[Records to process]
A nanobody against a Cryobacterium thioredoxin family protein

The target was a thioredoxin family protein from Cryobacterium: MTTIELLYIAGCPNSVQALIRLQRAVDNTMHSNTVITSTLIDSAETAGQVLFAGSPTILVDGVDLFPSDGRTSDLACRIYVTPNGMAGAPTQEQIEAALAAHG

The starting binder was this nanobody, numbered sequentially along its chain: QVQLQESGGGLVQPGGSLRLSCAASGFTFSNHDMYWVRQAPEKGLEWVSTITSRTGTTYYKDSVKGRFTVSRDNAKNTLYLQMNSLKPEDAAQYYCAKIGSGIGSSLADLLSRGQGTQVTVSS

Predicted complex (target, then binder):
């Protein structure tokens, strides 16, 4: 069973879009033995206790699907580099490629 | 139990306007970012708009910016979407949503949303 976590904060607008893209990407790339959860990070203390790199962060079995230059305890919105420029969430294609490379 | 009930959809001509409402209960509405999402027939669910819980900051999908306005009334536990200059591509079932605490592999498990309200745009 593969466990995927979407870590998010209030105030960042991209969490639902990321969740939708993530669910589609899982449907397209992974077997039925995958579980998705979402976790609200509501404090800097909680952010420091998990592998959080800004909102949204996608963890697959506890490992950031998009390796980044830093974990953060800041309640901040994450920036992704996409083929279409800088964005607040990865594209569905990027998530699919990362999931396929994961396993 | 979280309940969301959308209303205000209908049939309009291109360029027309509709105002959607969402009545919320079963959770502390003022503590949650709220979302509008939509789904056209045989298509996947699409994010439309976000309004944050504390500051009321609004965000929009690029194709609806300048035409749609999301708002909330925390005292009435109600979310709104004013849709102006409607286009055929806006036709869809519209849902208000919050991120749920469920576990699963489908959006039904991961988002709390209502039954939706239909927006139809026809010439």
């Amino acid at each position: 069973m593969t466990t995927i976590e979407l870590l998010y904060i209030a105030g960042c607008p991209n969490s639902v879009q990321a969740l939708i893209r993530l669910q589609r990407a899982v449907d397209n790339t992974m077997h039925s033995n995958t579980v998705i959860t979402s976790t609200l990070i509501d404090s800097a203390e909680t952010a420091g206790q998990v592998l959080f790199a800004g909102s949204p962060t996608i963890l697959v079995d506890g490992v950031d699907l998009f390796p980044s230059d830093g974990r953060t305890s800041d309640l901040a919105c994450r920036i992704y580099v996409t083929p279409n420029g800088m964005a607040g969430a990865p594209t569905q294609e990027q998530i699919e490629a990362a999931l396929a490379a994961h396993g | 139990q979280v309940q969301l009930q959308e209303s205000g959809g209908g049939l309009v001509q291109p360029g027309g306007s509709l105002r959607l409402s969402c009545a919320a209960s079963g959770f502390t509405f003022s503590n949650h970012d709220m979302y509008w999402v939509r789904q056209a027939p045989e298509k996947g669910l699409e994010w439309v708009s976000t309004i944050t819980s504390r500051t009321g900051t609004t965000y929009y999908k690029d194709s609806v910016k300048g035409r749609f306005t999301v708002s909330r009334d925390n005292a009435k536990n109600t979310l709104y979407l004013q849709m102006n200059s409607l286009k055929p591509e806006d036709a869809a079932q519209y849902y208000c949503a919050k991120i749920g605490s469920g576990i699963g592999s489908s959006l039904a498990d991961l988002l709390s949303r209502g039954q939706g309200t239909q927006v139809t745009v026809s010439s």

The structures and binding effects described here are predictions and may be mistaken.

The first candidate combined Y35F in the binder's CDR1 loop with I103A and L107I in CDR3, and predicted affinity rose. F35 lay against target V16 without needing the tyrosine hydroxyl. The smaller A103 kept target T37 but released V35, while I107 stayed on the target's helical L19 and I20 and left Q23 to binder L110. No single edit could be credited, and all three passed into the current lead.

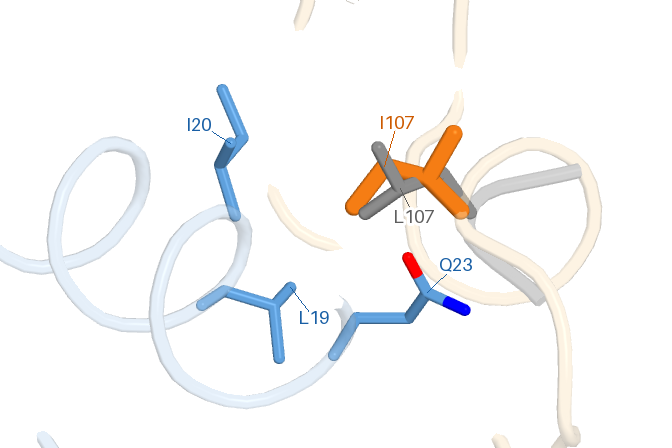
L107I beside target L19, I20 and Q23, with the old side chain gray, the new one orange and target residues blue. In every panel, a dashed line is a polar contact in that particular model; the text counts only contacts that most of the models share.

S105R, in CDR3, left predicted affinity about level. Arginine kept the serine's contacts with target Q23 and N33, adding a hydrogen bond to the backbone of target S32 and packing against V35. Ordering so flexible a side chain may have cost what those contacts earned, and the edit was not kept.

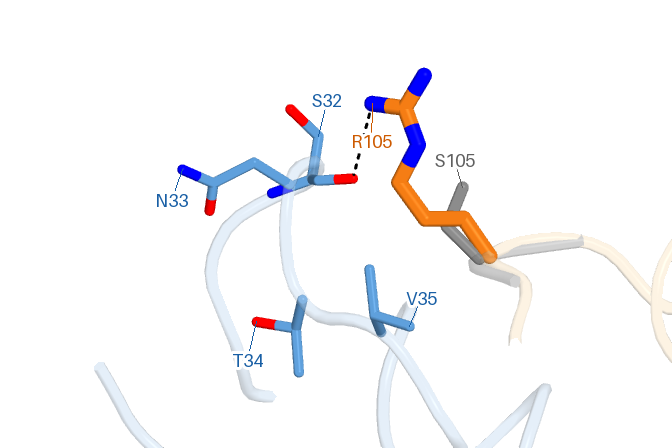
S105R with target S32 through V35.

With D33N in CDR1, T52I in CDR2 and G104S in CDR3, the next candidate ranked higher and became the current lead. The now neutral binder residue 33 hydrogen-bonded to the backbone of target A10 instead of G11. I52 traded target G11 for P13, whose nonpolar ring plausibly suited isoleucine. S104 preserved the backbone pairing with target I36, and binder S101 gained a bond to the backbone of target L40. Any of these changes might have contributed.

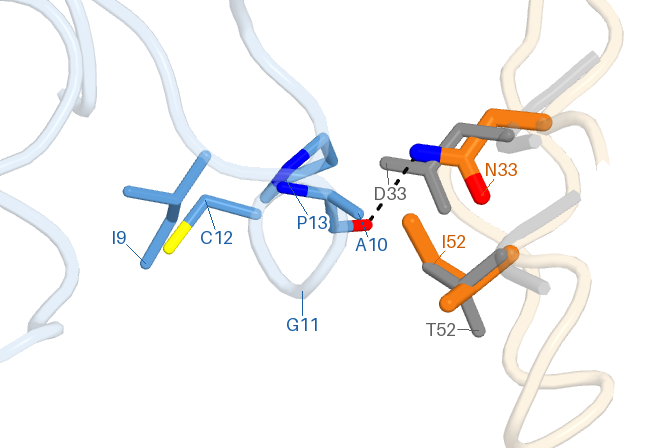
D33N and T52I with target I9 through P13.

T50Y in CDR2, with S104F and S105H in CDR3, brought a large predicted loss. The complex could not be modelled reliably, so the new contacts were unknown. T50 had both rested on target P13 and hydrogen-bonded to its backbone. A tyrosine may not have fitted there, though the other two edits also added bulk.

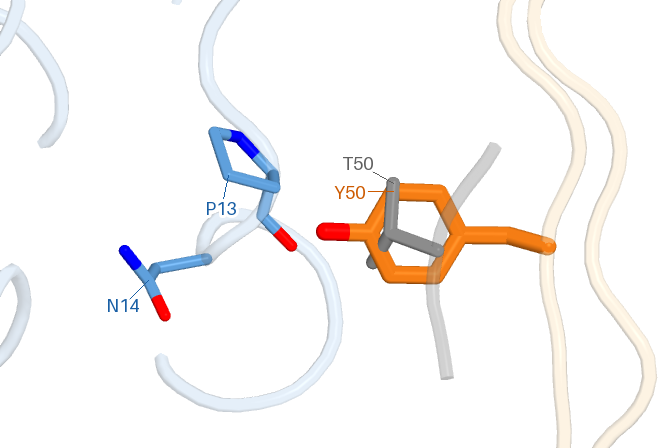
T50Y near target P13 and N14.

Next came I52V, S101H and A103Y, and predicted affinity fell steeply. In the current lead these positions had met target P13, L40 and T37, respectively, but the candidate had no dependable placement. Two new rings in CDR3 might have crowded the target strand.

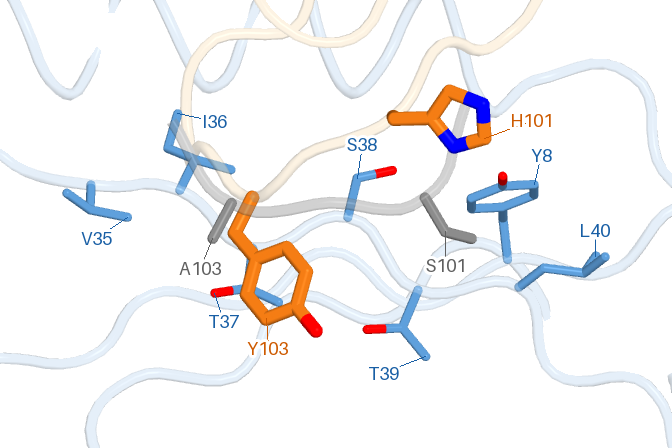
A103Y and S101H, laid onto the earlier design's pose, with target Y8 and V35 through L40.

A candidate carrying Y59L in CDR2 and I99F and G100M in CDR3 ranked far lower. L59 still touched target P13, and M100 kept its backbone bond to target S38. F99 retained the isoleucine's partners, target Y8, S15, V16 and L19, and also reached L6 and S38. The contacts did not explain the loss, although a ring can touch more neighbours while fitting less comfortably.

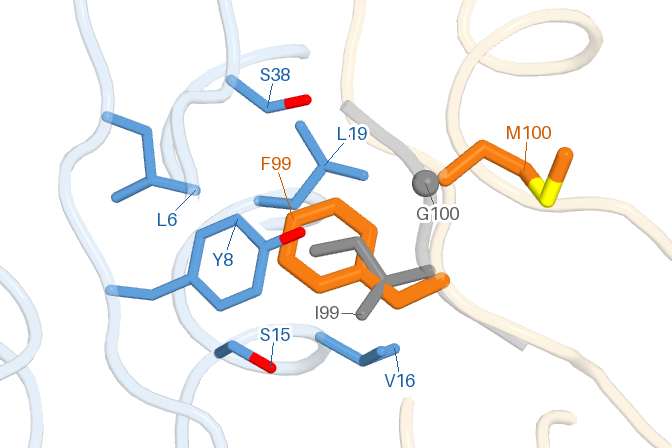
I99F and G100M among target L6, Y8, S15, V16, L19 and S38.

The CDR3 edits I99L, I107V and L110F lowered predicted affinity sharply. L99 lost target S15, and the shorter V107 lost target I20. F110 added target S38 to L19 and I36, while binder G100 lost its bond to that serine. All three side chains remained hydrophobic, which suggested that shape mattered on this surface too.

[Work instruction]
Each entry above must be printed exactly, apart from its pictures.

[Output]
A nanobody against a Cryobacterium thioredoxin family protein

The target was a thioredoxin family protein from Cryobacterium: MTTIELLYIAGCPNSVQALIRLQRAVDNTMHSNTVITSTLIDSAETAGQVLFAGSPTILVDGVDLFPSDGRTSDLACRIYVTPNGMAGAPTQEQIEAALAAHG

The starting binder was this nanobody, numbered sequentially along its chain: QVQLQESGGGLVQPGGSLRLSCAASGFTFSNHDMYWVRQAPEKGLEWVSTITSRTGTTYYKDSVKGRFTVSRDNAKNTLYLQMNSLKPEDAAQYYCAKIGSGIGSSLADLLSRGQGTQVTVSS

Predicted complex (target, then binder):
């Protein structure tokens, strides 16, 4: 069973879009033995206790699907580099490629 | 139990306007970012708009910016979407949503949303 976590904060607008893209990407790339959860990070203390790199962060079995230059305890919105420029969430294609490379 | 009930959809001509409402209960509405999402027939669910819980900051999908306005009334536990200059591509079932605490592999498990309200745009 593969466990995927979407870590998010209030105030960042991209969490639902990321969740939708993530669910589609899982449907397209992974077997039925995958579980998705979402976790609200509501404090800097909680952010420091998990592998959080800004909102949204996608963890697959506890490992950031998009390796980044830093974990953060800041309640901040994450920036992704996409083929279409800088964005607040990865594209569905990027998530699919990362999931396929994961396993 | 979280309940969301959308209303205000209908049939309009291109360029027309509709105002959607969402009545919320079963959770502390003022503590949650709220979302509008939509789904056209045989298509996947699409994010439309976000309004944050504390500051009321609004965000929009690029194709609806300048035409749609999301708002909330925390005292009435109600979310709104004013849709102006409607286009055929806006036709869809519209849902208000919050991120749920469920576990699963489908959006039904991961988002709390209502039954939706239909927006139809026809010439």
């Amino acid at each position: 069973m593969t466990t995927i976590e979407l870590l998010y904060i209030a105030g960042c607008p991209n969490s639902v879009q990321a969740l939708i893209r993530l669910q589609r990407a899982v449907d397209n790339t992974m077997h039925s033995n995958t579980v998705i959860t979402s976790t609200l990070i509501d404090s800097a203390e909680t952010a420091g206790q998990v592998l959080f790199a800004g909102s949204p962060t996608i963890l697959v079995d506890g490992v950031d699907l998009f390796p980044s230059d830093g974990r953060t305890s800041d309640l901040a919105c994450r920036i992704y580099v996409t083929p279409n420029g800088m964005a607040g969430a990865p594209t569905q294609e990027q998530i699919e490629a990362a999931l396929a490379a994961h396993g | 139990q979280v309940q969301l009930q959308e209303s205000g959809g209908g049939l309009v001509q291109p360029g027309g306007s509709l105002r959607l409402s969402c009545a919320a209960s079963g959770f502390t509405f003022s503590n949650h970012d709220m979302y509008w999402v939509r789904q056209a027939p045989e298509k996947g669910l699409e994010w439309v708009s976000t309004i944050t819980s504390r500051t009321g900051t609004t965000y929009y999908k690029d194709s609806v910016k300048g035409r749609f306005t999301v708002s909330r009334d925390n005292a009435k536990n109600t979310l709104y979407l004013q849709m102006n200059s409607l286009k055929p591509e806006d036709a869809a079932q519209y849902y208000c949503a919050k991120i749920g605490s469920g576990i699963g592999s489908s959006l039904a498990d991961l988002l709390s949303r209502g039954q939706g309200t239909q927006v139809t745009v026809s010439s």

The structures and binding effects described here are predictions and may be mistaken.

The first candidate combined Y35F in the binder's CDR1 loop with I103A and L107I in CDR3, and predicted affinity rose. F35 lay against target V16 without needing the tyrosine hydroxyl. The smaller A103 kept target T37 but released V35, while I107 stayed on the target's helical L19 and I20 and left Q23 to binder L110. No single edit could be credited, and all three passed into the current lead.

L107I beside target L19, I20 and Q23, with the old side chain gray, the new one orange and target residues blue. In every panel, a dashed line is a polar contact in that particular model; the text counts only contacts that most of the models share.

S105R, in CDR3, left predicted affinity about level. Arginine kept the serine's contacts with target Q23 and N33, adding a hydrogen bond to the backbone of target S32 and packing against V35. Ordering so flexible a side chain may have cost what those contacts earned, and the edit was not kept.

S105R with target S32 through V35.

With D33N in CDR1, T52I in CDR2 and G104S in CDR3, the next candidate ranked higher and became the current lead. The now neutral binder residue 33 hydrogen-bonded to the backbone of target A10 instead of G11. I52 traded target G11 for P13, whose nonpolar ring plausibly suited isoleucine. S104 preserved the backbone pairing with target I36, and binder S101 gained a bond to the backbone of target L40. Any of these changes might have contributed.

D33N and T52I with target I9 through P13.

T50Y in CDR2, with S104F and S105H in CDR3, brought a large predicted loss. The complex could not be modelled reliably, so the new contacts were unknown. T50 had both rested on target P13 and hydrogen-bonded to its backbone. A tyrosine may not have fitted there, though the other two edits also added bulk.

T50Y near target P13 and N14.

Next came I52V, S101H and A103Y, and predicted affinity fell steeply. In the current lead these positions had met target P13, L40 and T37, respectively, but the candidate had no dependable placement. Two new rings in CDR3 might have crowded the target strand.

A103Y and S101H, laid onto the earlier design's pose, with target Y8 and V35 through L40.

A candidate carrying Y59L in CDR2 and I99F and G100M in CDR3 ranked far lower. L59 still touched target P13, and M100 kept its backbone bond to target S38. F99 retained the isoleucine's partners, target Y8, S15, V16 and L19, and also reached L6 and S38. The contacts did not explain the loss, although a ring can touch more neighbours while fitting less comfortably.

I99F and G100M among target L6, Y8, S15, V16, L19 and S38.

The CDR3 edits I99L, I107V and L110F lowered predicted affinity sharply. L99 lost target S15, and the shorter V107 lost target I20. F110 added target S38 to L19 and I36, while binder G100 lost its bond to that serine. All three side chains remained hydrophobic, which suggested that shape mattered on this surface too.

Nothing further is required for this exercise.